The movie begins with an extended sequence of Adam and Eve in the Garden of Eden, and it's a proto-Flinstones. Adam wakes up to an alarm that drops a coconut on his head by the weight of sand on a scale. There's a dinosaur that drags a bus. The newspaper is a rock chiseled with the news that Adam breaks over his knee so that Eve can read what she wants on the other side. This is all absolutely delightful stuff.

Then the movie moves into the modern day, well, 1920s New York, and it loses something. There's a dual story going on where the relationships between men and women have never really changed over thousands of years. Instead of new fig leaves that Eve wants to spend Adam's hard-earned currency on, it's dresses. He's a plumber, and she's a stay at home wife who wants to get out of the house.

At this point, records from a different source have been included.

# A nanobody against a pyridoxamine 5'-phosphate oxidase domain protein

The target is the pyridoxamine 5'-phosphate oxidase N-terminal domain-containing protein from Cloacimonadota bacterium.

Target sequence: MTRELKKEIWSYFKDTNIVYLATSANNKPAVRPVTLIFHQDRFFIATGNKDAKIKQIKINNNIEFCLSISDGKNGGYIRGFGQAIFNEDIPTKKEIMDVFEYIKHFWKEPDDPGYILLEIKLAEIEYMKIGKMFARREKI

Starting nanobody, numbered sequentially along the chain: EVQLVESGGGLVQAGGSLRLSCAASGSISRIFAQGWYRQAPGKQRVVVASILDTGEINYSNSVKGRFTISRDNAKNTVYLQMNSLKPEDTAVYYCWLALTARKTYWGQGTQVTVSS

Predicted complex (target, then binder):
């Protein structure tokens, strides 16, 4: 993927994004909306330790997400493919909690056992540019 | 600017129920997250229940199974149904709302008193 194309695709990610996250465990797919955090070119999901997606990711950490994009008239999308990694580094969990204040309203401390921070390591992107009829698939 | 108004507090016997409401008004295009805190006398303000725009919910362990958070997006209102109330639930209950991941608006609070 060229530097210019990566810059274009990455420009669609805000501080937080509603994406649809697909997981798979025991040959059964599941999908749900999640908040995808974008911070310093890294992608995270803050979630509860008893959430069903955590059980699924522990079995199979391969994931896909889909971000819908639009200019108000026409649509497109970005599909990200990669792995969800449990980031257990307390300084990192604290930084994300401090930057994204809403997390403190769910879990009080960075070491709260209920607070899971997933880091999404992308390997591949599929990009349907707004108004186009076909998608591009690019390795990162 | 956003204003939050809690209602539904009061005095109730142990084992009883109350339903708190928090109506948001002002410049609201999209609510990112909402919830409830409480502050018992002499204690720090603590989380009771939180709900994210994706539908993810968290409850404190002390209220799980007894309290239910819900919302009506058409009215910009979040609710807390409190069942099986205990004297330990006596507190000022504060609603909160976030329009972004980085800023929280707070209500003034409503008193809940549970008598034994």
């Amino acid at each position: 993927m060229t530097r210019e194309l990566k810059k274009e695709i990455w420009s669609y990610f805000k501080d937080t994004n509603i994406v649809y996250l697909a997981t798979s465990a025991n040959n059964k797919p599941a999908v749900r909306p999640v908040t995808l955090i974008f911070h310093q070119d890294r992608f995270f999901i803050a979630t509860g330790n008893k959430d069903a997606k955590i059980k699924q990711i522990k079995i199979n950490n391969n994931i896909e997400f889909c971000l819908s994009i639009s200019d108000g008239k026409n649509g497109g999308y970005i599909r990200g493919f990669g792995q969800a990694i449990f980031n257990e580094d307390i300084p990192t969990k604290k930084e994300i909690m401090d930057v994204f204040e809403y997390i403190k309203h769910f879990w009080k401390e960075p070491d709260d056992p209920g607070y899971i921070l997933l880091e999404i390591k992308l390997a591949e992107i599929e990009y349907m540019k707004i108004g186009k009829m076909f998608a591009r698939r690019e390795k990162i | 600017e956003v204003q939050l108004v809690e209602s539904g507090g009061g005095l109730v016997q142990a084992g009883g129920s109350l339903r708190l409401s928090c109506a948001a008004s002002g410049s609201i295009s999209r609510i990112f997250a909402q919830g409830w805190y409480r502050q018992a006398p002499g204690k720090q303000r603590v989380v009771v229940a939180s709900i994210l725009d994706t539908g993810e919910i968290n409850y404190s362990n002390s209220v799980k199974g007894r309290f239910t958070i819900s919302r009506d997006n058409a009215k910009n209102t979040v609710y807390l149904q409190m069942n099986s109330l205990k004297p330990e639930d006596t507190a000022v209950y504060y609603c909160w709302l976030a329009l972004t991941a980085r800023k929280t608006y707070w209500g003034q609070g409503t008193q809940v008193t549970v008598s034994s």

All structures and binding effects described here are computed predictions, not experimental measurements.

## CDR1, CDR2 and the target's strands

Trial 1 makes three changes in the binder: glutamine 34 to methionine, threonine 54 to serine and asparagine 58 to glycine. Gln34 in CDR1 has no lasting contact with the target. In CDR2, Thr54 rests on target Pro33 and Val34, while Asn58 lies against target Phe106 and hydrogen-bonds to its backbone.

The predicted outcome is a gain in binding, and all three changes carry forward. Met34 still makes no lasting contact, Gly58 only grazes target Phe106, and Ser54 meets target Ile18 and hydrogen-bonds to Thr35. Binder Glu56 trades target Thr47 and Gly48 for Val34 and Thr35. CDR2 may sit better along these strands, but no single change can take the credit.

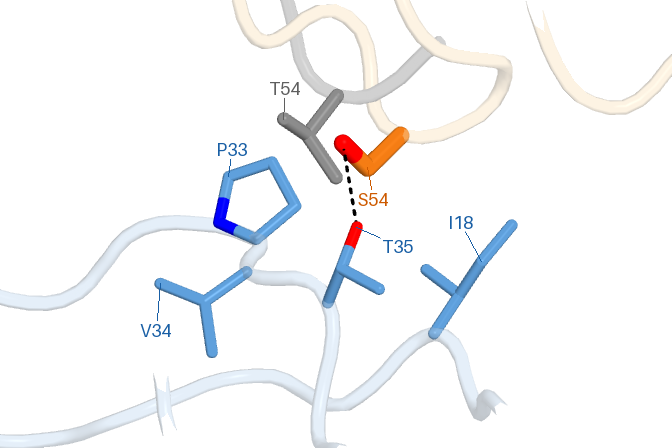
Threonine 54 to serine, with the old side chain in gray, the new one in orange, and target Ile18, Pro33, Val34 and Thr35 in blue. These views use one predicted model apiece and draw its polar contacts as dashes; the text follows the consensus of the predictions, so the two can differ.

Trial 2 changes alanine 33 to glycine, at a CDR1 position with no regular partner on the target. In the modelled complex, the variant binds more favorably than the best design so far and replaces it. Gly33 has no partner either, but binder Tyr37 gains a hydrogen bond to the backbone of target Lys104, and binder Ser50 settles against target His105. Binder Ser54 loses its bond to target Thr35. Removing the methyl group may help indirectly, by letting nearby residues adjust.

Adam's partner in the plumbing trade convinces him that he needs to be less of a pushover, getting Adam to playact cartoonish dominance over his wife that ends with Eve sneaking in and getting choked by Adam. This is extremely broad humor, and it's amusing.

Their neighbor across the hall, a young woman, has designs on Adam and convinces Eve to follow up with a fashion designer that she ran into on the street. Actually, she got hit by his car in a very weird (and quick) bit of early special effects that looks like they took an image of Eve, manipulated her image to scrunch her up in the grill of the car, and then she and the car pass out of frame to the right. This all happens in less than a second, but it was so jarring visually that I actually rewound the movie to see what was going on. It's not really a criticism on my part (for the comedic effect of a girl being hit by a car I think it works quite well). It's just a very early effort at creating a special effect that I find interesting.

Anyway, Eve decides to go work for the fashion designer (Andre), and we get some extended sequences that should be in color. They were filmed with Technicolor's early (and expensive and unrepresentative of real color) 2-strip color process, but those are apparently lost to time. All that's left is the black and white version which undermines a lot of what these sequences are supposed to be. These are supposed to be moments of spectacle, but the black and white presentation turns them into a bit of a muddle. There really is something missing from the sequence without the color.

The rest of the movie is Adam finding out about Eve's new job, and the neighbor trying to pull the two apart by pushing Eve away from Adam and pulling Adam towards her with a night of drinking. It's here, I think, where the movie is least successful, and it has to do with the lack of specificity in character in silent movies. There's a severe limitation in silent movies when it comes to character because we hear so little of what they say. This can be overcome, and was often overcome with great success by many other silent films, but here it is not overcome. Adam feels rather generic along with the neighbor, so it ends up feeling rather shallow. This is also where the movie is the least amusing from a purely comedic point of view, trying its hand at drama that suffers from the lack of character specificity.

When Adam regains his sense of self and retains his wife by having her quit her job so that he can provide for her on his own, the movie returns to the Ancient world of Flinstones like dinosaurs to show the original Adam and Eve resolving in much the same way.

This is broad silent comedy undercut by its inability to draw characters specific enough to carry the dramatic moments. It's a decent way to spend 70 minutes, but I have a feeling that Howard Hawks is going to be reaching far greater heights in his future.